(GIVEN ENTRIES)

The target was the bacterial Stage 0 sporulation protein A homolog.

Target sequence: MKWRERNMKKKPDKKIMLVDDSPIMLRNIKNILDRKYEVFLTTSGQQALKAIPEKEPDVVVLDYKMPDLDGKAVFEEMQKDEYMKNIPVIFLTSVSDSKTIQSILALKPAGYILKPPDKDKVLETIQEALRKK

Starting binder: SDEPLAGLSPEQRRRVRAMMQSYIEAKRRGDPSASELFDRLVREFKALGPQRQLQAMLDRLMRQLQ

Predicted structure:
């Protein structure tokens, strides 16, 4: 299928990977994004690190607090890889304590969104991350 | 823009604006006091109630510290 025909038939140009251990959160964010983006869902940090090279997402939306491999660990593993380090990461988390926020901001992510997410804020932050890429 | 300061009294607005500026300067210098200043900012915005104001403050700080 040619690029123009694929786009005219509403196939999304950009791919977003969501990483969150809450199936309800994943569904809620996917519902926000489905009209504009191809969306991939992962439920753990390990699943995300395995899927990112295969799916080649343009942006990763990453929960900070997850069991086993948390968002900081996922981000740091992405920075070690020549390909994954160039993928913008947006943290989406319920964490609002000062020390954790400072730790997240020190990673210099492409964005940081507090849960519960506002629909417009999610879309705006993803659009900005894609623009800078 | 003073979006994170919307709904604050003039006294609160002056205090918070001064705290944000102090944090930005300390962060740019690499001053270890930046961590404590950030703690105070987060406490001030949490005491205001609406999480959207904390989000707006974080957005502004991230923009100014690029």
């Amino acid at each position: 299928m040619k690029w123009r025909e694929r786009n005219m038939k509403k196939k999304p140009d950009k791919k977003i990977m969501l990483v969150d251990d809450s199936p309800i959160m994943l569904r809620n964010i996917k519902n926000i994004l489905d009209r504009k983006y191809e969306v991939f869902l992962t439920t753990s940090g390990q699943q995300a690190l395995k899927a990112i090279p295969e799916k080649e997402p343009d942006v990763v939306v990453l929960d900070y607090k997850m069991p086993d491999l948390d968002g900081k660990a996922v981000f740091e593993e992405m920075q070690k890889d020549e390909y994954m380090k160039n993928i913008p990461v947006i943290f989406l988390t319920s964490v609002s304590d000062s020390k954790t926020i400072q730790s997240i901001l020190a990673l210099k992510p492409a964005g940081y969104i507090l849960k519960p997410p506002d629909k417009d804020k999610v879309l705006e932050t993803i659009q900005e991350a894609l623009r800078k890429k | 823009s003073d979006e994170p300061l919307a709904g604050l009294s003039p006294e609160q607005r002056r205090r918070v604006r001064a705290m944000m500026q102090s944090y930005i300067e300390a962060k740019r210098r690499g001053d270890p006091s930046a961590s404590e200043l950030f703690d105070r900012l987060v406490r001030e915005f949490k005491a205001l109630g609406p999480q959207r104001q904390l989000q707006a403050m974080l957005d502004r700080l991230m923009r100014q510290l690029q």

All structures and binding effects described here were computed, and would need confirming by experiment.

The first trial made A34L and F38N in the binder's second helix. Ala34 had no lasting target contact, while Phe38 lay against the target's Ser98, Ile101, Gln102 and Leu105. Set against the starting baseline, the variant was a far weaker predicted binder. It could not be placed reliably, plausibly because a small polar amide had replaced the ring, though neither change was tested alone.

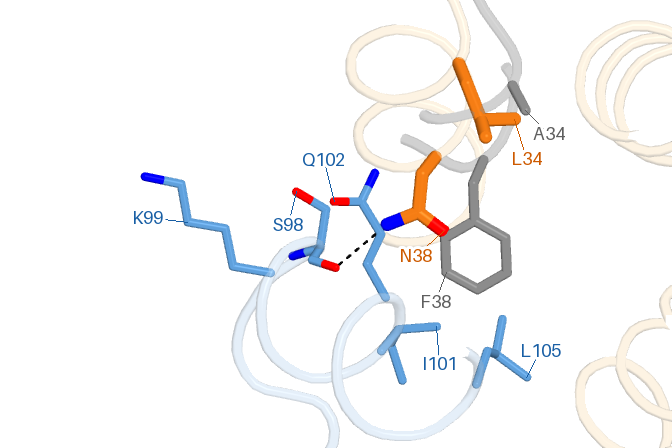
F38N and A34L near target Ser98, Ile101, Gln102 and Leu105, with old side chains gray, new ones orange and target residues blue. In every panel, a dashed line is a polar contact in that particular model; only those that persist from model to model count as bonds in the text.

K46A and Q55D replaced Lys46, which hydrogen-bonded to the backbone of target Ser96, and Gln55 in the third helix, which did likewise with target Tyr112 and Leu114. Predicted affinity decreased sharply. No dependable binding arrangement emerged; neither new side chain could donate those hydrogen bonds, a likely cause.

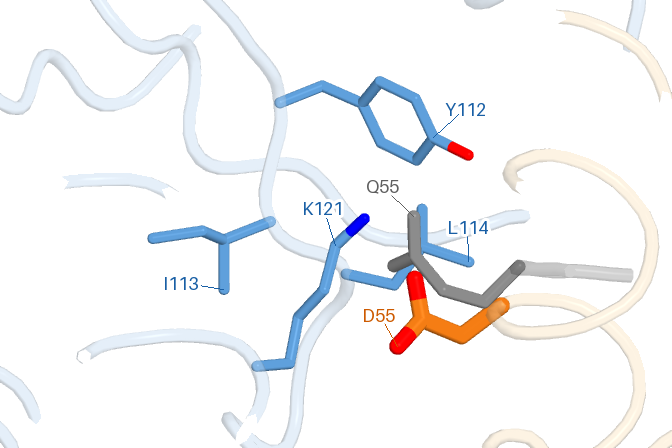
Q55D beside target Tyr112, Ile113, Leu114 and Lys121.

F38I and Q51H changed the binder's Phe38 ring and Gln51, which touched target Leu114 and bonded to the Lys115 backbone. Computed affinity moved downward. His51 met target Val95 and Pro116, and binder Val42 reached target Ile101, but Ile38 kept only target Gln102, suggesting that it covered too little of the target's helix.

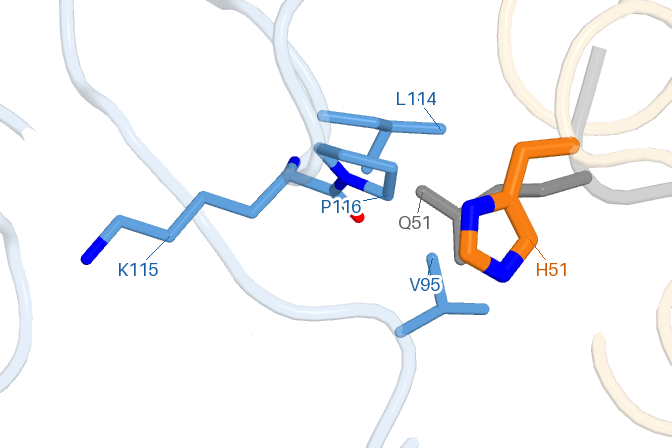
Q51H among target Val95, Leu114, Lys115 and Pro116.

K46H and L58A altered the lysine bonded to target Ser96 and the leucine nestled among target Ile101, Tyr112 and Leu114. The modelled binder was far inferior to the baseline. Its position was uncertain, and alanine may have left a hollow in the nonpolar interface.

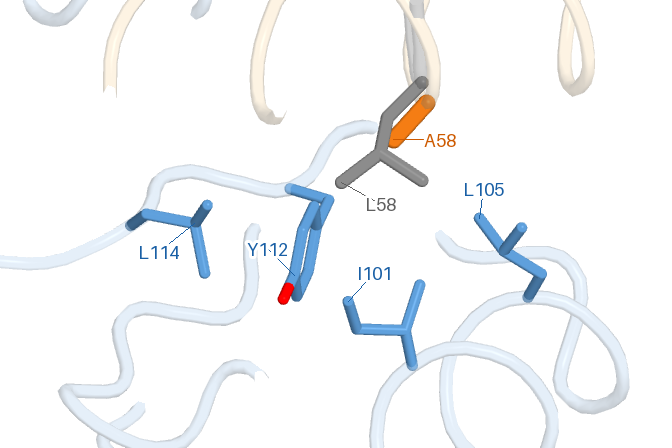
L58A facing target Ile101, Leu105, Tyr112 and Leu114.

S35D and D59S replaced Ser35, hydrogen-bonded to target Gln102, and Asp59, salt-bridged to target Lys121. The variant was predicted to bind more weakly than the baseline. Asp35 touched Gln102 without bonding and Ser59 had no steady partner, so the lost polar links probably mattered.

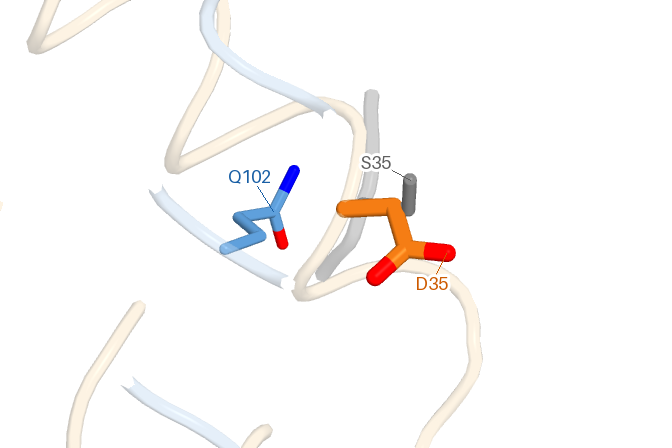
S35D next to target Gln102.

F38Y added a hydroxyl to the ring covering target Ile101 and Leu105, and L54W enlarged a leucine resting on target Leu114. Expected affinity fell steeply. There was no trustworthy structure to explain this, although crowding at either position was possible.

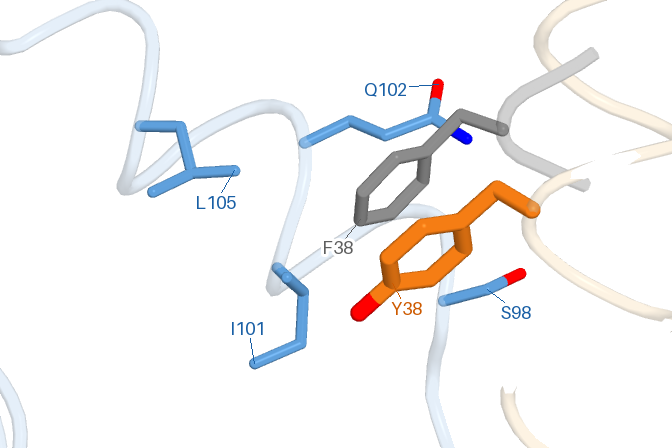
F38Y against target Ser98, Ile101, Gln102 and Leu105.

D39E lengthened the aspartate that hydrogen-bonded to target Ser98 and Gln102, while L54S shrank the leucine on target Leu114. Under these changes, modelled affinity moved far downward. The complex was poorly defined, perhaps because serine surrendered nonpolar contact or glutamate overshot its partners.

(End GIVEN ENTRIES)

> _EXERCISE BRIEF_: Look back at the data above, then output exactly the lines from the line holding "F38I and Q51H" up to and including the line holding "Q51H among target". Leave out the pictures.

> _ANSWER BOX_:
F38I and Q51H changed the binder's Phe38 ring and Gln51, which touched target Leu114 and bonded to the Lys115 backbone. Computed affinity moved downward. His51 met target Val95 and Pro116, and binder Val42 reached target Ile101, but Ile38 kept only target Gln102, suggesting that it covered too little of the target's helix.

Q51H among target Val95, Leu114, Lys115 and Pro116.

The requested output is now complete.